I took it for drive to Kingsville & back…
it’s stellar.
i’m glad you like it…i’m still not sure what i think of it myself, but listening to it at phog, it suddenly sounded a lot more accessible than i thought it was. if it can work as background music while a guy talks about buckets of lobster, maybe there’s hope for me yet…
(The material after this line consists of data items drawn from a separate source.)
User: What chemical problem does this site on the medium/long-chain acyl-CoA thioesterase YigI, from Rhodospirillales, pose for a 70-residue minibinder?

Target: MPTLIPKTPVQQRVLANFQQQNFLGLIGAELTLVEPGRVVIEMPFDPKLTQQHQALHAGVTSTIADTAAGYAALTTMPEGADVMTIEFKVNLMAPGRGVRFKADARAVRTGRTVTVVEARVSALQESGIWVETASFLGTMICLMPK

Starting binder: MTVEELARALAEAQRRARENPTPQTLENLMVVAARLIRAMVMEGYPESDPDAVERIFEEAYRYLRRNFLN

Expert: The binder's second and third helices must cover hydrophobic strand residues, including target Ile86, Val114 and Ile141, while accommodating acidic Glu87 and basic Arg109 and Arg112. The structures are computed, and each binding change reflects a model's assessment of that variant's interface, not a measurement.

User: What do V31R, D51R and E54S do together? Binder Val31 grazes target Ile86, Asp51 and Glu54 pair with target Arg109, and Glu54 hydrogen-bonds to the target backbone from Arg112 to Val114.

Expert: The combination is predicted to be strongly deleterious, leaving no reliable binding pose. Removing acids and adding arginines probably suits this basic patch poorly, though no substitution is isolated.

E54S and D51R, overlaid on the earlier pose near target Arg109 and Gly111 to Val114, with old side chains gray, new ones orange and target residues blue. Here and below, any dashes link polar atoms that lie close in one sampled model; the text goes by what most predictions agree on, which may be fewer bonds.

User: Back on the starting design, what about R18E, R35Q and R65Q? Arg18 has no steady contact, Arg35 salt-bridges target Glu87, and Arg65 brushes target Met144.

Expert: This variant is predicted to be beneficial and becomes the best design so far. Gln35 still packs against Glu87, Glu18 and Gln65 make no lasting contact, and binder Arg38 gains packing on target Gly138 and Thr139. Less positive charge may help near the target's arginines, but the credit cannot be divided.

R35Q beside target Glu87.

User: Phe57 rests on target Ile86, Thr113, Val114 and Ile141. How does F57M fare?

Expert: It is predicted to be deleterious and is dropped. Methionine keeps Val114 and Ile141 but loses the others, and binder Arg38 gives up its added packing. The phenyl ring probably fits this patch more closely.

I’m excited to hear this thing…
adam! what would be the best way to get you a copy? i still have other cds i need to give you that i didn’t have with me the night of the field assembly cd release. and you still need to come over sometime and play my piano so i can dance around and swoon. i’m excited to hear “son of the oppressor” too…
Hi Johnny West,
I don’t know if you remember visiting myspace.com/leegaulmusic but you sent me a very nice note about my song ‘You are now’. I was also in the Windsor band The Golden Hansds Before God Conducts Incredible Magic Band and the Spirits. I now live in Toronto and I am going to be arriving in Windsor the 23rd only to be whisped away to the Phog for this little show with Adam.
I am going to be playing at the Phog with Adam Fox. It is an early-ish show. I was hoping that you might come out for this. I want to buy some of your albums.
If you can’t make it, I hope you end up having a pretty swell Christmas anyhow.
Cheers!
Lee Gaul
lee! i remember you. i met you at the room when i played there with adam, way back in…jesus…april of last year? has it been that long? your beard was more impressive than mine even back then.
alas, i probably won’t be able to make it out to phog that night due to christmas plans and such…but i’ll make sure to pop in there before the 23rd and give some cds to tom or frank to give to you. you can’t buy them, though; they’re free. i mean, everyone needs to have some makeshift coasters and mini-frisbees. you never know when they might come in handy.